ASSIGNMENT –
Transcribe the records from the line containing "G100H near target K42, G69 and L70." onward, up to and including the final line, exactly and without anything else.

(Dataset excerpts)

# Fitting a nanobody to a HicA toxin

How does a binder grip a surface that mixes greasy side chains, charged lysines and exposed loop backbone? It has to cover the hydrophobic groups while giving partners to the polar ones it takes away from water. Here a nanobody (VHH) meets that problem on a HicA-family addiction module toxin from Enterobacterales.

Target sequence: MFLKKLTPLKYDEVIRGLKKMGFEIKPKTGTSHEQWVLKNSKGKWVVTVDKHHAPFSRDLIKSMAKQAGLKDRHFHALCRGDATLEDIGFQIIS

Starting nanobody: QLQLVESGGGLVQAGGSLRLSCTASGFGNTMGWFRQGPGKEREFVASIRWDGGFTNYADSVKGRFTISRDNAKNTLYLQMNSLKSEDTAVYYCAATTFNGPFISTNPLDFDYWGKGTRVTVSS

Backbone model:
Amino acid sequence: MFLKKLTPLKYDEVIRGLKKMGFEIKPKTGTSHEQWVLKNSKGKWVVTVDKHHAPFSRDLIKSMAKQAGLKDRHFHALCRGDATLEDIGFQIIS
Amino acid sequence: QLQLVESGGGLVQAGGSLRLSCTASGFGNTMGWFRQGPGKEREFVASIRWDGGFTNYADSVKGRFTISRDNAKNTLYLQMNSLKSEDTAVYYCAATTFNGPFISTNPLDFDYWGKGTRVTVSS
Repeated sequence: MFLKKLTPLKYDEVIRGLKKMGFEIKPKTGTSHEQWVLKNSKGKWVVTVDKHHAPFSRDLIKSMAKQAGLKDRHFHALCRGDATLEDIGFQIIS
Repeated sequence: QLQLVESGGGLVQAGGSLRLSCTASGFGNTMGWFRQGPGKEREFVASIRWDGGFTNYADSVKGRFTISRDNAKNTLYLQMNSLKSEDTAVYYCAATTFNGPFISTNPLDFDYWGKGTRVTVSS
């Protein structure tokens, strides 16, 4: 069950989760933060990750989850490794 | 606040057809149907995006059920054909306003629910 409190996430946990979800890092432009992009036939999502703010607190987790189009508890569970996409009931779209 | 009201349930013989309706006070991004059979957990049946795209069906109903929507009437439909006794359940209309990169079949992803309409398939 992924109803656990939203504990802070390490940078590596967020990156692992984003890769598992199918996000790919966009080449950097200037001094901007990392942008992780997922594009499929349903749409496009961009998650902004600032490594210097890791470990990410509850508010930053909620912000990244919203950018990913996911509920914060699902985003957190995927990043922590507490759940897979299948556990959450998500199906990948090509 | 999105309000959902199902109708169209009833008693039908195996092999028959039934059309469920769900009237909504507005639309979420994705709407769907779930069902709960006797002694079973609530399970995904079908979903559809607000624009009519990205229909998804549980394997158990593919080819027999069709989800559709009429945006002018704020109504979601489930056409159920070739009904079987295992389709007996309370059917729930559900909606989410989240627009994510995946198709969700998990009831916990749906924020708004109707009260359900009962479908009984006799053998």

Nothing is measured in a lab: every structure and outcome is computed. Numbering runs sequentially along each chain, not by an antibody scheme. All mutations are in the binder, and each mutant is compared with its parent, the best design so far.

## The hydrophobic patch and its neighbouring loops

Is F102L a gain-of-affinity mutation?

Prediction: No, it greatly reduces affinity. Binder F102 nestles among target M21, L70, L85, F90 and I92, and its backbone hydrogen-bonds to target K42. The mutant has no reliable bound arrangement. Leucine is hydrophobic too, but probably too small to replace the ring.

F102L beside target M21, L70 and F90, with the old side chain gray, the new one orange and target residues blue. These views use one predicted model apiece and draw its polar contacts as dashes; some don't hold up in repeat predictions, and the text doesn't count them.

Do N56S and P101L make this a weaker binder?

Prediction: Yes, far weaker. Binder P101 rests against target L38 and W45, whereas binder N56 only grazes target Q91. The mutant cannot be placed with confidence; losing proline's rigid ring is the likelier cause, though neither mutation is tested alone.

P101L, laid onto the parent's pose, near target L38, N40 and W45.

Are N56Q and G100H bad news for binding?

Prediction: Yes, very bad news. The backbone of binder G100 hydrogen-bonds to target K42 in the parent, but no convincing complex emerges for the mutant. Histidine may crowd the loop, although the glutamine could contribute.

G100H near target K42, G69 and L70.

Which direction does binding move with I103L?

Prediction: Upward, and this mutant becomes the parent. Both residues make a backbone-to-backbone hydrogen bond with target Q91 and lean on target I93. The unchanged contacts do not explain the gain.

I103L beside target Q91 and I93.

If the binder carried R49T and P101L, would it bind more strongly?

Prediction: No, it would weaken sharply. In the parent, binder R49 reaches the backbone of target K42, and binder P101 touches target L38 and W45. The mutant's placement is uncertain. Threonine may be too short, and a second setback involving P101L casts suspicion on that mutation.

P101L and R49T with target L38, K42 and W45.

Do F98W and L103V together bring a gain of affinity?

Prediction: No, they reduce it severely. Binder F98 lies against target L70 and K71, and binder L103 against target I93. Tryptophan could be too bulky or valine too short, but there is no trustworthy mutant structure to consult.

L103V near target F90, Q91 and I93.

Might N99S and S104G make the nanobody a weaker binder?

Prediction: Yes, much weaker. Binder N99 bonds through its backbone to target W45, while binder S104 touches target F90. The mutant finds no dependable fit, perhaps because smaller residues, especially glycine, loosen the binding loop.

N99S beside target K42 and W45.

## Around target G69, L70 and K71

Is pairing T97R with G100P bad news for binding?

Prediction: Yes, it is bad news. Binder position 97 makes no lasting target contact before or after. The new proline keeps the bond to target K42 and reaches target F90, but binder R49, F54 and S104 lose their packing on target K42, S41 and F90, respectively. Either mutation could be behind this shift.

WORKED SOLUTION –
G100H near target K42, G69 and L70.

Which direction does binding move with I103L?

Prediction: Upward, and this mutant becomes the parent. Both residues make a backbone-to-backbone hydrogen bond with target Q91 and lean on target I93. The unchanged contacts do not explain the gain.

I103L beside target Q91 and I93.

If the binder carried R49T and P101L, would it bind more strongly?

Prediction: No, it would weaken sharply. In the parent, binder R49 reaches the backbone of target K42, and binder P101 touches target L38 and W45. The mutant's placement is uncertain. Threonine may be too short, and a second setback involving P101L casts suspicion on that mutation.

P101L and R49T with target L38, K42 and W45.

Do F98W and L103V together bring a gain of affinity?

Prediction: No, they reduce it severely. Binder F98 lies against target L70 and K71, and binder L103 against target I93. Tryptophan could be too bulky or valine too short, but there is no trustworthy mutant structure to consult.

L103V near target F90, Q91 and I93.

Might N99S and S104G make the nanobody a weaker binder?

Prediction: Yes, much weaker. Binder N99 bonds through its backbone to target W45, while binder S104 touches target F90. The mutant finds no dependable fit, perhaps because smaller residues, especially glycine, loosen the binding loop.

N99S beside target K42 and W45.

## Around target G69, L70 and K71

Is pairing T97R with G100P bad news for binding?

Prediction: Yes, it is bad news. Binder position 97 makes no lasting target contact before or after. The new proline keeps the bond to target K42 and reaches target F90, but binder R49, F54 and S104 lose their packing on target K42, S41 and F90, respectively. Either mutation could be behind this shift.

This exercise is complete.